WASHINGTON – Bank of America Corp. has agreed to fork over nearly $17 billion to settle government claims over toxic mortgage securities that helped trigger the Great Recession, according to people close to the negotiations with the Justice Department.
The agreement – $9 billion in cash penalties and the rest in mortgage modifications and other consumer relief – remained tentative on Wednesday, these people said. It would be by far the largest in a series of billion-dollar settlements with the “too big to fail” banks over the subprime mortgage meltdown.
At issue are $245 billion in soured home loans, only $10 billion of which were from Bank of America. The rest were sold, packaged in bonds, by three firms BofA acquired in 2008 – the giant Calabasas high-risk lender Countrywide Financial Corp., Wall Street fixture Merrill Lynch & Co., and First Franklin Financial Corp., a big San Jose subprime specialist that Merrill had purchased in 2006.
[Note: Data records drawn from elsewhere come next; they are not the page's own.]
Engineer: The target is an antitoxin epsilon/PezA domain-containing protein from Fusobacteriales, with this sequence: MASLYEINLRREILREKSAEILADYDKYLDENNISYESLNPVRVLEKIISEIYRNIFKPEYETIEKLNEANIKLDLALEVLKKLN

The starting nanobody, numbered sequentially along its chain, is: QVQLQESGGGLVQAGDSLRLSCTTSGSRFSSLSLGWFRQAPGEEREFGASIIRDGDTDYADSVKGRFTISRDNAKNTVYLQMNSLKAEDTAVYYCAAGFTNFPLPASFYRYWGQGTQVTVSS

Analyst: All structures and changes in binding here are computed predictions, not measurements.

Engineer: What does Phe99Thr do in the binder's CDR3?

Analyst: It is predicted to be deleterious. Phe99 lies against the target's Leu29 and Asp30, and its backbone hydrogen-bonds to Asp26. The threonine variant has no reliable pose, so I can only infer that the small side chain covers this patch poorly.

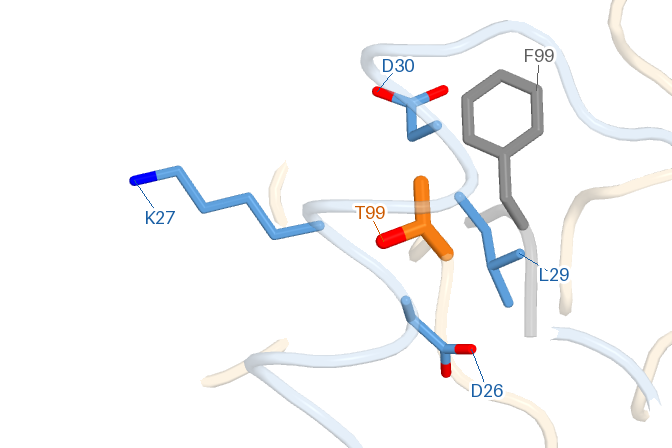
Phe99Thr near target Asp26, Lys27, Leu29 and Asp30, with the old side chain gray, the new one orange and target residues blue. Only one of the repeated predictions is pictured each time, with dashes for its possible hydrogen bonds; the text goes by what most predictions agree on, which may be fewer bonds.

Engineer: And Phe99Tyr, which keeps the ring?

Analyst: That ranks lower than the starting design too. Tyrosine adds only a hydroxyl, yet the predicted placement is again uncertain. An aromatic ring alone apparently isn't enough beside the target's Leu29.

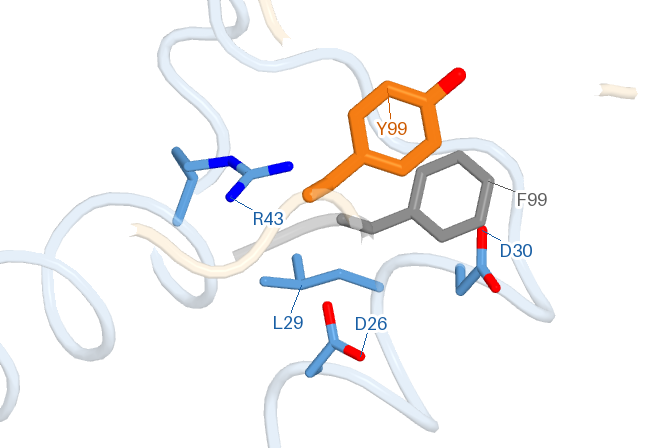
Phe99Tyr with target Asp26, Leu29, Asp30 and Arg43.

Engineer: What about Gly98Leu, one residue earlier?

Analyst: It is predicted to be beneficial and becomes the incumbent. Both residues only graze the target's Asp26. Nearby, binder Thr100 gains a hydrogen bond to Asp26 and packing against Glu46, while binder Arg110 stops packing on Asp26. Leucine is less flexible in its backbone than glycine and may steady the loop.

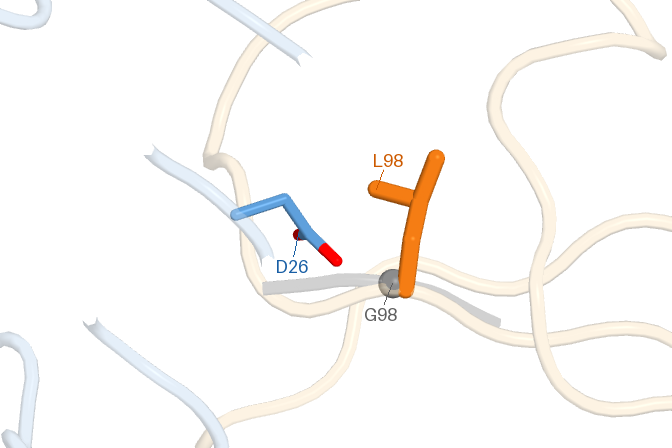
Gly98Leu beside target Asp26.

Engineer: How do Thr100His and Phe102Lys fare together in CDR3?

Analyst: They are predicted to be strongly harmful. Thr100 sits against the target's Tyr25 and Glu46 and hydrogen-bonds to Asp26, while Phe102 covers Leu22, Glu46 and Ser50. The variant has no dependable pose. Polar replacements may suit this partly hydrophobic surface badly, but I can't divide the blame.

Bank of America had resisted government demands that it pay $17 billion to settle its liabilities. It argued that the penalty was too severe for bad investments sold by others, although it eventually raised its settlement offer to $13 billion and then $14 billion.
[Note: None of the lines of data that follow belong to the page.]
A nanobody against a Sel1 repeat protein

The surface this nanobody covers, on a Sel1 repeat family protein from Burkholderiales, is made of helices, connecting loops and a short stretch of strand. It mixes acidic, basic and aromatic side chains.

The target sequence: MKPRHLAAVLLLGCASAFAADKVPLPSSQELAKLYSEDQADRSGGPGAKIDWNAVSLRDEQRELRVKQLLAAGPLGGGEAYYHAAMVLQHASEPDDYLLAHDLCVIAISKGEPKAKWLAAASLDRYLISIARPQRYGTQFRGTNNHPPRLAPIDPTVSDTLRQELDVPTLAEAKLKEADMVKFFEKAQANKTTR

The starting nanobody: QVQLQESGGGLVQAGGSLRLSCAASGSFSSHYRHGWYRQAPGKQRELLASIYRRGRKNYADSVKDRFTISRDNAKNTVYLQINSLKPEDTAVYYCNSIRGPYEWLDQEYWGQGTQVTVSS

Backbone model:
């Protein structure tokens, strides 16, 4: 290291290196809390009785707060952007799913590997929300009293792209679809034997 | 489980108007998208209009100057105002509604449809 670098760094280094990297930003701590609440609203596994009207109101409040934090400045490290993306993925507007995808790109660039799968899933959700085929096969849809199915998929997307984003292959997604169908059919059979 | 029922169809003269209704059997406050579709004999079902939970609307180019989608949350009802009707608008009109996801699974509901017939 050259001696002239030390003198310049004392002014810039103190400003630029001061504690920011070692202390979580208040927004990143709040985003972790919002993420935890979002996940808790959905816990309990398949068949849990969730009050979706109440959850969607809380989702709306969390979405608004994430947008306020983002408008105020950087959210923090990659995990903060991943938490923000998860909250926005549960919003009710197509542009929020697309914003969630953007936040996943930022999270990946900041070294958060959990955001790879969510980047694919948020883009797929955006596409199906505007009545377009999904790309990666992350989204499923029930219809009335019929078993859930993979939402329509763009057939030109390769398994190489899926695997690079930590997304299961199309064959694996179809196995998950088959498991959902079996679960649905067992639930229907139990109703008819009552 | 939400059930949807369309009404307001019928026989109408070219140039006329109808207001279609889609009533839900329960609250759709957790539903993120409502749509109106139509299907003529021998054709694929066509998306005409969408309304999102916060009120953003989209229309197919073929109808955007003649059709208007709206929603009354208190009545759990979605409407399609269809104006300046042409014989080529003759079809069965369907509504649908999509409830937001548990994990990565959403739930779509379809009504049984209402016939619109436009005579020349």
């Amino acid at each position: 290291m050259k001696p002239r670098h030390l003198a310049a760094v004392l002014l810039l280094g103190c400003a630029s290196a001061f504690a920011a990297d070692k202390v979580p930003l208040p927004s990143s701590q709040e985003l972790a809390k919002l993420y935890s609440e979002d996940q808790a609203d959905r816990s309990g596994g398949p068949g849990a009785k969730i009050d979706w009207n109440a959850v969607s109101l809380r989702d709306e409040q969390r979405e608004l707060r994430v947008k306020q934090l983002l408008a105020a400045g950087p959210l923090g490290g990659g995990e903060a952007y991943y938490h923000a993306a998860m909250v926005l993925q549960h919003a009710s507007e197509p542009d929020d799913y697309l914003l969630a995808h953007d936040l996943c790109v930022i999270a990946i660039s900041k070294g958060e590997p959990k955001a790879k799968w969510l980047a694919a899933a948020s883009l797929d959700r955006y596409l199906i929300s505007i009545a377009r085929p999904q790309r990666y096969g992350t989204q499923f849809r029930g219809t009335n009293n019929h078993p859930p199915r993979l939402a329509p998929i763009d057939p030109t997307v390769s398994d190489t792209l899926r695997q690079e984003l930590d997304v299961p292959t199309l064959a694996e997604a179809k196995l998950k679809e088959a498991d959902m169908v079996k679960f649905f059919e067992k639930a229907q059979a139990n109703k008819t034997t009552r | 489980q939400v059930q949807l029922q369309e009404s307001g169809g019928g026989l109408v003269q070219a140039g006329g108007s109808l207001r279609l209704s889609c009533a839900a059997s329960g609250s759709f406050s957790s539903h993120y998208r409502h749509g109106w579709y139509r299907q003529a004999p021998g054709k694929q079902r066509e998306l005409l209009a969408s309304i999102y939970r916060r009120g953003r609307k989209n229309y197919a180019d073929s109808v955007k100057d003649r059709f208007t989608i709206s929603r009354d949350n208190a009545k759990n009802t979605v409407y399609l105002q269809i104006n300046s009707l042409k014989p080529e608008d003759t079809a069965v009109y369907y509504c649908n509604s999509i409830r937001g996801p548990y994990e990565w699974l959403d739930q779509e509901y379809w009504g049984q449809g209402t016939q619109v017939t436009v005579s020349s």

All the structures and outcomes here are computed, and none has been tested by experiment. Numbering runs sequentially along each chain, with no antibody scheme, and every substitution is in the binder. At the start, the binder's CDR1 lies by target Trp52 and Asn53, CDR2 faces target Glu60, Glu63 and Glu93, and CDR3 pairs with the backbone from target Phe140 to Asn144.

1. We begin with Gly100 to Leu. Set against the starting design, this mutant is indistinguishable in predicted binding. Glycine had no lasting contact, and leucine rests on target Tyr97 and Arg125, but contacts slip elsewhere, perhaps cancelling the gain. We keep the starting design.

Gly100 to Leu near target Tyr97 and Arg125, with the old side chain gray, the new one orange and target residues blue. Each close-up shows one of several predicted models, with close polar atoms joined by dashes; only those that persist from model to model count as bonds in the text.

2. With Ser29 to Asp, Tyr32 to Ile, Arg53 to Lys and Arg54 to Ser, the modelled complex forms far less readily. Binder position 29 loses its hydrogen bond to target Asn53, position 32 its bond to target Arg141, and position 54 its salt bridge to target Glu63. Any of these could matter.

Then, after a trial the bank lost, a New York judge last week ordered it to pay $1.3 billion for mortgages sold in a 2007 Countrywide program called the Hustle. At that point, Bank of America chief Executive Brian Moynihan threw in the towel and got in touch with U.S. Atty. Gen. Eric Holder.
“It removed the theoretical element of what happens if you fight this kind of thing,” said one person familiar with the negotiations.